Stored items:
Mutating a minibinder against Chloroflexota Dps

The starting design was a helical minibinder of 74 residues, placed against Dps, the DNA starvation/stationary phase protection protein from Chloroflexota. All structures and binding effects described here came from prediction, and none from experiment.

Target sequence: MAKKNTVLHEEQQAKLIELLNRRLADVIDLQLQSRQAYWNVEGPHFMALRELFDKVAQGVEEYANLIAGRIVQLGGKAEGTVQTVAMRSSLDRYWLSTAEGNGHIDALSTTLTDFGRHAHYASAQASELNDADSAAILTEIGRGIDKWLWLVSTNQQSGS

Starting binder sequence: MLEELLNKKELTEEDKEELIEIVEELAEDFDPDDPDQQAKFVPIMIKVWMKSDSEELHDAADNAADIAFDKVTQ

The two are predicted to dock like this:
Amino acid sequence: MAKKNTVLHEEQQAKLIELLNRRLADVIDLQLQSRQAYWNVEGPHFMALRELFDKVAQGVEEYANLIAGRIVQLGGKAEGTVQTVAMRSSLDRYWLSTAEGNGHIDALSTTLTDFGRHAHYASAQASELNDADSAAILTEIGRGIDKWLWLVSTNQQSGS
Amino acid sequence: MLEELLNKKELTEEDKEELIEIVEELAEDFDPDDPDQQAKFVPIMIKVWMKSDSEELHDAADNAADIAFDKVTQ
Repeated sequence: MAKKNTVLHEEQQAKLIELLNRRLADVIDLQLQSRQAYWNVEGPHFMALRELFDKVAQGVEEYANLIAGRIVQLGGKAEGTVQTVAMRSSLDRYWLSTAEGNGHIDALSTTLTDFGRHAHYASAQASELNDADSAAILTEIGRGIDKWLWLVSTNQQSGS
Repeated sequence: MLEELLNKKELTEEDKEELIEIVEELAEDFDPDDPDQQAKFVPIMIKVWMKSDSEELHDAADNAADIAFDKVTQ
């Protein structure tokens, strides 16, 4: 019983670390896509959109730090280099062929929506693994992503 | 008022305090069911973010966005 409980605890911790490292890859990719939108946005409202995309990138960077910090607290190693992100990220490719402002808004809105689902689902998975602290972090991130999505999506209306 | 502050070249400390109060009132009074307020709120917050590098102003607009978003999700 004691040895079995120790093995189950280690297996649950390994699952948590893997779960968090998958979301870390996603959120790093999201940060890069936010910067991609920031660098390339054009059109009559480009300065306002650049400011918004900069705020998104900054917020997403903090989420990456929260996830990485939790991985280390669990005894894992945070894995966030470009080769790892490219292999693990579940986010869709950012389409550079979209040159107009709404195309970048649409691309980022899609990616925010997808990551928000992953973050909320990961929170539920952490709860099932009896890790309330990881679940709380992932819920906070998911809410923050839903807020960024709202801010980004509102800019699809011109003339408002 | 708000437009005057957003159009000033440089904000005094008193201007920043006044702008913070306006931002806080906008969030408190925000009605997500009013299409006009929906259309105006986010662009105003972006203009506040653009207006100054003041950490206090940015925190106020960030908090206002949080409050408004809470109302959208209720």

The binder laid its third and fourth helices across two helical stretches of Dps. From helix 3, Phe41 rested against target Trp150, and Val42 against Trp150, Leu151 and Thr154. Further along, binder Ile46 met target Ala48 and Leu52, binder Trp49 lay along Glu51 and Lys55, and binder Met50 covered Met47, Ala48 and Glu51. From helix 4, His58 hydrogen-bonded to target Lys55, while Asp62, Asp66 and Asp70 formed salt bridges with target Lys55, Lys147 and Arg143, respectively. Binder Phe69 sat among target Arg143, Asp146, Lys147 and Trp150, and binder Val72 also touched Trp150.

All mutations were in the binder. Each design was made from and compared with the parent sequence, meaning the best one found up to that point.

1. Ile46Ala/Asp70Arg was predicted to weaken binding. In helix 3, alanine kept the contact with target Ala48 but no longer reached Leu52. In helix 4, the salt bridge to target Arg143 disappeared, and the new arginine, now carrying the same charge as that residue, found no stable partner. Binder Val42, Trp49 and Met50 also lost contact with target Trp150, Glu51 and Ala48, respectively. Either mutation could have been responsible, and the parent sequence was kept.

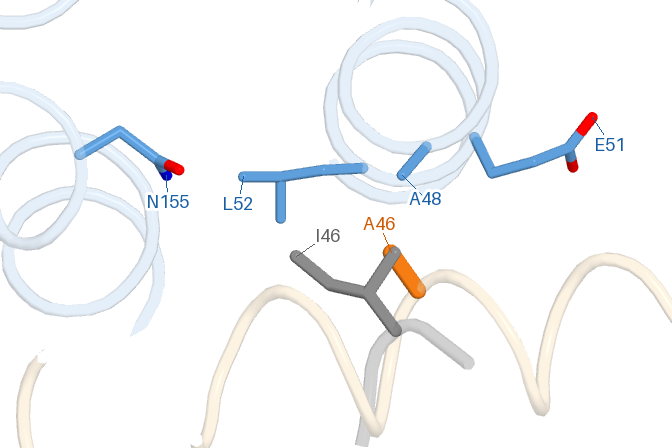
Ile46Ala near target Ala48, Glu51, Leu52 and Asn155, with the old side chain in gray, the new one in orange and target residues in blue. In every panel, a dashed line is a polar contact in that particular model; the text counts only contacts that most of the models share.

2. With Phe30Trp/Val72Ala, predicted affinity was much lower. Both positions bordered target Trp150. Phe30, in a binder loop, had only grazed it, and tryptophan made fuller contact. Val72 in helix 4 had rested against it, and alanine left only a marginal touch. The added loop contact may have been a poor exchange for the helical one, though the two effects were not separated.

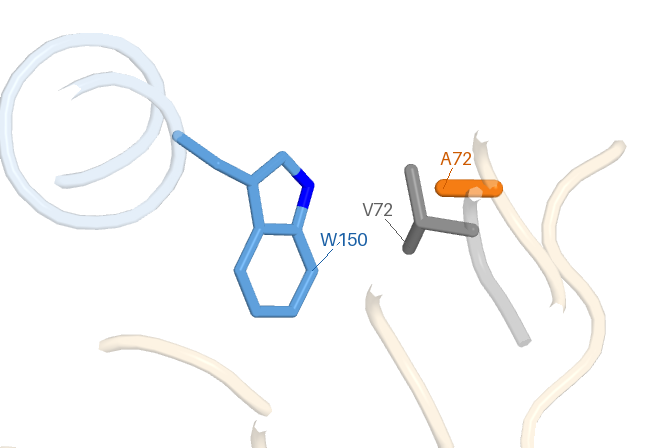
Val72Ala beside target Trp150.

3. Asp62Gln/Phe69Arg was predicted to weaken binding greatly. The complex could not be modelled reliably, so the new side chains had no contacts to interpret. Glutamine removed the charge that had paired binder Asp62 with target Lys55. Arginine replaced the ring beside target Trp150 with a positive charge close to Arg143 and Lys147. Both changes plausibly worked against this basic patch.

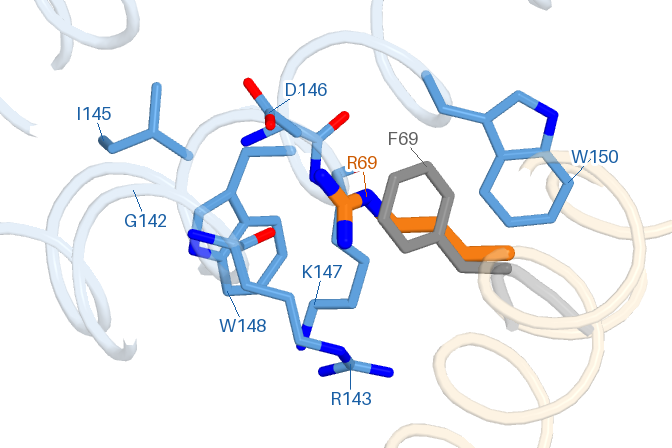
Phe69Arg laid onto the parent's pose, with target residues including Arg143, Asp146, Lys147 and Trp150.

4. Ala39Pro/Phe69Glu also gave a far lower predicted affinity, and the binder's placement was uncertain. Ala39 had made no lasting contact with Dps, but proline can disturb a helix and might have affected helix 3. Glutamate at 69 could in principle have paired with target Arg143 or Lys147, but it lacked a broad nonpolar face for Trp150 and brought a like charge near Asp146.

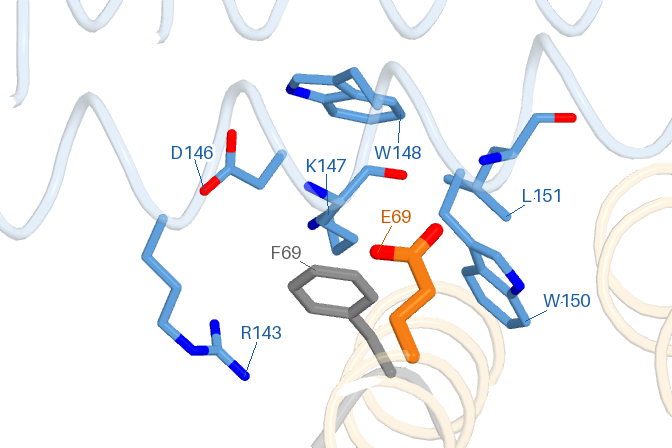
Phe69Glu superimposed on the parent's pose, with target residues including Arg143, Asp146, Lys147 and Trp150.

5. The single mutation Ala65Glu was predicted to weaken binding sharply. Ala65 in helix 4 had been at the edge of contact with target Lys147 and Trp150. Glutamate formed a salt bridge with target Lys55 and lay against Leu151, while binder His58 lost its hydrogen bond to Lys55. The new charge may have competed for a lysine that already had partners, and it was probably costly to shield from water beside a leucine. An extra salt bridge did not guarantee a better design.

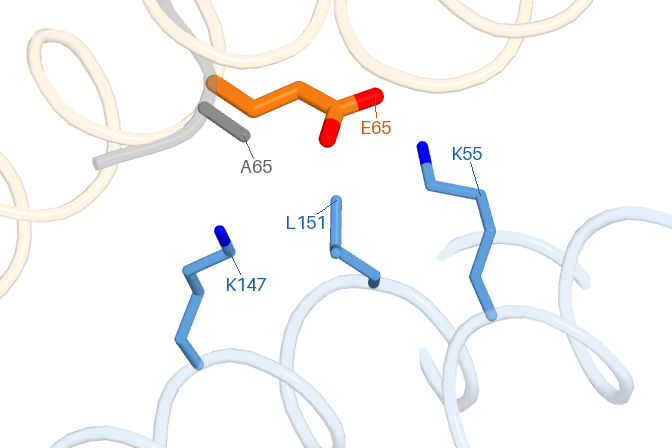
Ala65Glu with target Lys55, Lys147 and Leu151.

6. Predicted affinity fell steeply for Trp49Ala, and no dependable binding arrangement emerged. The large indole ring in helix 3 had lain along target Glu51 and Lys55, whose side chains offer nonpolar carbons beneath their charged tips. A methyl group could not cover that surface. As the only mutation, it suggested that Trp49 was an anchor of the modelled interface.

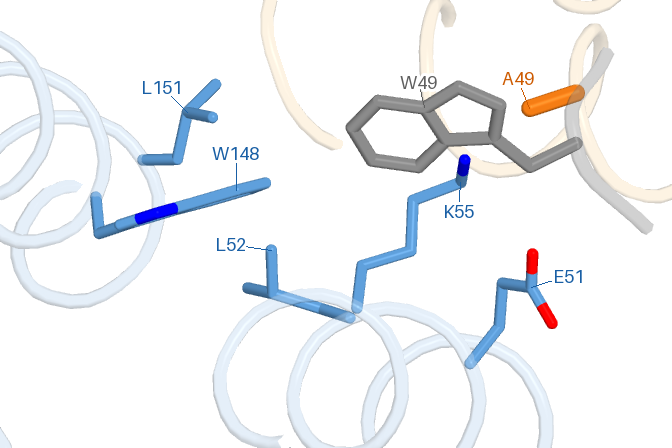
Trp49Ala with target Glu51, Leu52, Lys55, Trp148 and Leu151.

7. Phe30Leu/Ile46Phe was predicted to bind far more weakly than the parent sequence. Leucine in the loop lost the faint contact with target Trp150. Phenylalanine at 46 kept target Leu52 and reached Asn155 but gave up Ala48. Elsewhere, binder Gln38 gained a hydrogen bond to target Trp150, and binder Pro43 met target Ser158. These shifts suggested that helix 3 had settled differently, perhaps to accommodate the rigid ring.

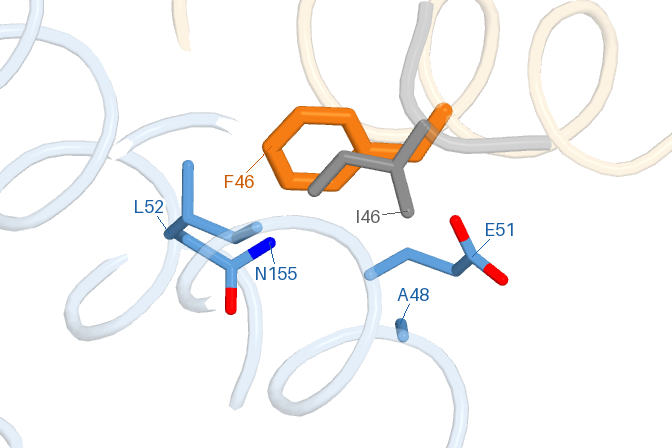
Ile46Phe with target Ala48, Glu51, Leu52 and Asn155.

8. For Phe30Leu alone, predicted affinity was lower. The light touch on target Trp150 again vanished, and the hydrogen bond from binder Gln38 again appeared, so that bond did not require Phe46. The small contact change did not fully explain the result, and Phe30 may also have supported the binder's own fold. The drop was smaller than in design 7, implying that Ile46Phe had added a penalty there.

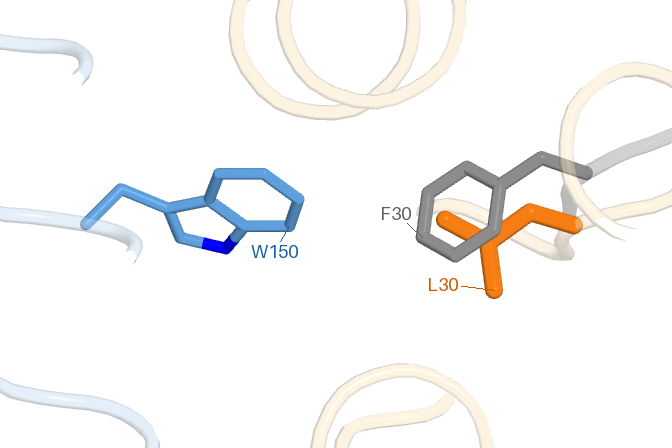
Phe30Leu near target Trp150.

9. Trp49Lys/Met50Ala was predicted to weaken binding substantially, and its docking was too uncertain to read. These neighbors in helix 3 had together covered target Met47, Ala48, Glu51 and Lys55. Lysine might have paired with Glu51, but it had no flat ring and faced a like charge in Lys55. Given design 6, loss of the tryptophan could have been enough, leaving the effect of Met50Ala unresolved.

▶ [WORK INSTRUCTIONS]:
Output, exactly, all the records above; include no pictures.

▶ [SOLUTION TO THIS PROBLEM]:
Mutating a minibinder against Chloroflexota Dps

The starting design was a helical minibinder of 74 residues, placed against Dps, the DNA starvation/stationary phase protection protein from Chloroflexota. All structures and binding effects described here came from prediction, and none from experiment.

Target sequence: MAKKNTVLHEEQQAKLIELLNRRLADVIDLQLQSRQAYWNVEGPHFMALRELFDKVAQGVEEYANLIAGRIVQLGGKAEGTVQTVAMRSSLDRYWLSTAEGNGHIDALSTTLTDFGRHAHYASAQASELNDADSAAILTEIGRGIDKWLWLVSTNQQSGS

Starting binder sequence: MLEELLNKKELTEEDKEELIEIVEELAEDFDPDDPDQQAKFVPIMIKVWMKSDSEELHDAADNAADIAFDKVTQ

The two are predicted to dock like this:
Amino acid sequence: MAKKNTVLHEEQQAKLIELLNRRLADVIDLQLQSRQAYWNVEGPHFMALRELFDKVAQGVEEYANLIAGRIVQLGGKAEGTVQTVAMRSSLDRYWLSTAEGNGHIDALSTTLTDFGRHAHYASAQASELNDADSAAILTEIGRGIDKWLWLVSTNQQSGS
Amino acid sequence: MLEELLNKKELTEEDKEELIEIVEELAEDFDPDDPDQQAKFVPIMIKVWMKSDSEELHDAADNAADIAFDKVTQ
Repeated sequence: MAKKNTVLHEEQQAKLIELLNRRLADVIDLQLQSRQAYWNVEGPHFMALRELFDKVAQGVEEYANLIAGRIVQLGGKAEGTVQTVAMRSSLDRYWLSTAEGNGHIDALSTTLTDFGRHAHYASAQASELNDADSAAILTEIGRGIDKWLWLVSTNQQSGS
Repeated sequence: MLEELLNKKELTEEDKEELIEIVEELAEDFDPDDPDQQAKFVPIMIKVWMKSDSEELHDAADNAADIAFDKVTQ
């Protein structure tokens, strides 16, 4: 019983670390896509959109730090280099062929929506693994992503 | 008022305090069911973010966005 409980605890911790490292890859990719939108946005409202995309990138960077910090607290190693992100990220490719402002808004809105689902689902998975602290972090991130999505999506209306 | 502050070249400390109060009132009074307020709120917050590098102003607009978003999700 004691040895079995120790093995189950280690297996649950390994699952948590893997779960968090998958979301870390996603959120790093999201940060890069936010910067991609920031660098390339054009059109009559480009300065306002650049400011918004900069705020998104900054917020997403903090989420990456929260996830990485939790991985280390669990005894894992945070894995966030470009080769790892490219292999693990579940986010869709950012389409550079979209040159107009709404195309970048649409691309980022899609990616925010997808990551928000992953973050909320990961929170539920952490709860099932009896890790309330990881679940709380992932819920906070998911809410923050839903807020960024709202801010980004509102800019699809011109003339408002 | 708000437009005057957003159009000033440089904000005094008193201007920043006044702008913070306006931002806080906008969030408190925000009605997500009013299409006009929906259309105006986010662009105003972006203009506040653009207006100054003041950490206090940015925190106020960030908090206002949080409050408004809470109302959208209720």

The binder laid its third and fourth helices across two helical stretches of Dps. From helix 3, Phe41 rested against target Trp150, and Val42 against Trp150, Leu151 and Thr154. Further along, binder Ile46 met target Ala48 and Leu52, binder Trp49 lay along Glu51 and Lys55, and binder Met50 covered Met47, Ala48 and Glu51. From helix 4, His58 hydrogen-bonded to target Lys55, while Asp62, Asp66 and Asp70 formed salt bridges with target Lys55, Lys147 and Arg143, respectively. Binder Phe69 sat among target Arg143, Asp146, Lys147 and Trp150, and binder Val72 also touched Trp150.

All mutations were in the binder. Each design was made from and compared with the parent sequence, meaning the best one found up to that point.

1. Ile46Ala/Asp70Arg was predicted to weaken binding. In helix 3, alanine kept the contact with target Ala48 but no longer reached Leu52. In helix 4, the salt bridge to target Arg143 disappeared, and the new arginine, now carrying the same charge as that residue, found no stable partner. Binder Val42, Trp49 and Met50 also lost contact with target Trp150, Glu51 and Ala48, respectively. Either mutation could have been responsible, and the parent sequence was kept.

Ile46Ala near target Ala48, Glu51, Leu52 and Asn155, with the old side chain in gray, the new one in orange and target residues in blue. In every panel, a dashed line is a polar contact in that particular model; the text counts only contacts that most of the models share.

2. With Phe30Trp/Val72Ala, predicted affinity was much lower. Both positions bordered target Trp150. Phe30, in a binder loop, had only grazed it, and tryptophan made fuller contact. Val72 in helix 4 had rested against it, and alanine left only a marginal touch. The added loop contact may have been a poor exchange for the helical one, though the two effects were not separated.

Val72Ala beside target Trp150.

3. Asp62Gln/Phe69Arg was predicted to weaken binding greatly. The complex could not be modelled reliably, so the new side chains had no contacts to interpret. Glutamine removed the charge that had paired binder Asp62 with target Lys55. Arginine replaced the ring beside target Trp150 with a positive charge close to Arg143 and Lys147. Both changes plausibly worked against this basic patch.

Phe69Arg laid onto the parent's pose, with target residues including Arg143, Asp146, Lys147 and Trp150.

4. Ala39Pro/Phe69Glu also gave a far lower predicted affinity, and the binder's placement was uncertain. Ala39 had made no lasting contact with Dps, but proline can disturb a helix and might have affected helix 3. Glutamate at 69 could in principle have paired with target Arg143 or Lys147, but it lacked a broad nonpolar face for Trp150 and brought a like charge near Asp146.

Phe69Glu superimposed on the parent's pose, with target residues including Arg143, Asp146, Lys147 and Trp150.

5. The single mutation Ala65Glu was predicted to weaken binding sharply. Ala65 in helix 4 had been at the edge of contact with target Lys147 and Trp150. Glutamate formed a salt bridge with target Lys55 and lay against Leu151, while binder His58 lost its hydrogen bond to Lys55. The new charge may have competed for a lysine that already had partners, and it was probably costly to shield from water beside a leucine. An extra salt bridge did not guarantee a better design.

Ala65Glu with target Lys55, Lys147 and Leu151.

6. Predicted affinity fell steeply for Trp49Ala, and no dependable binding arrangement emerged. The large indole ring in helix 3 had lain along target Glu51 and Lys55, whose side chains offer nonpolar carbons beneath their charged tips. A methyl group could not cover that surface. As the only mutation, it suggested that Trp49 was an anchor of the modelled interface.

Trp49Ala with target Glu51, Leu52, Lys55, Trp148 and Leu151.

7. Phe30Leu/Ile46Phe was predicted to bind far more weakly than the parent sequence. Leucine in the loop lost the faint contact with target Trp150. Phenylalanine at 46 kept target Leu52 and reached Asn155 but gave up Ala48. Elsewhere, binder Gln38 gained a hydrogen bond to target Trp150, and binder Pro43 met target Ser158. These shifts suggested that helix 3 had settled differently, perhaps to accommodate the rigid ring.

Ile46Phe with target Ala48, Glu51, Leu52 and Asn155.

8. For Phe30Leu alone, predicted affinity was lower. The light touch on target Trp150 again vanished, and the hydrogen bond from binder Gln38 again appeared, so that bond did not require Phe46. The small contact change did not fully explain the result, and Phe30 may also have supported the binder's own fold. The drop was smaller than in design 7, implying that Ile46Phe had added a penalty there.

Phe30Leu near target Trp150.

9. Trp49Lys/Met50Ala was predicted to weaken binding substantially, and its docking was too uncertain to read. These neighbors in helix 3 had together covered target Met47, Ala48, Glu51 and Lys55. Lysine might have paired with Glu51, but it had no flat ring and faced a like charge in Lys55. Given design 6, loss of the tryptophan could have been enough, leaving the effect of Met50Ala unresolved.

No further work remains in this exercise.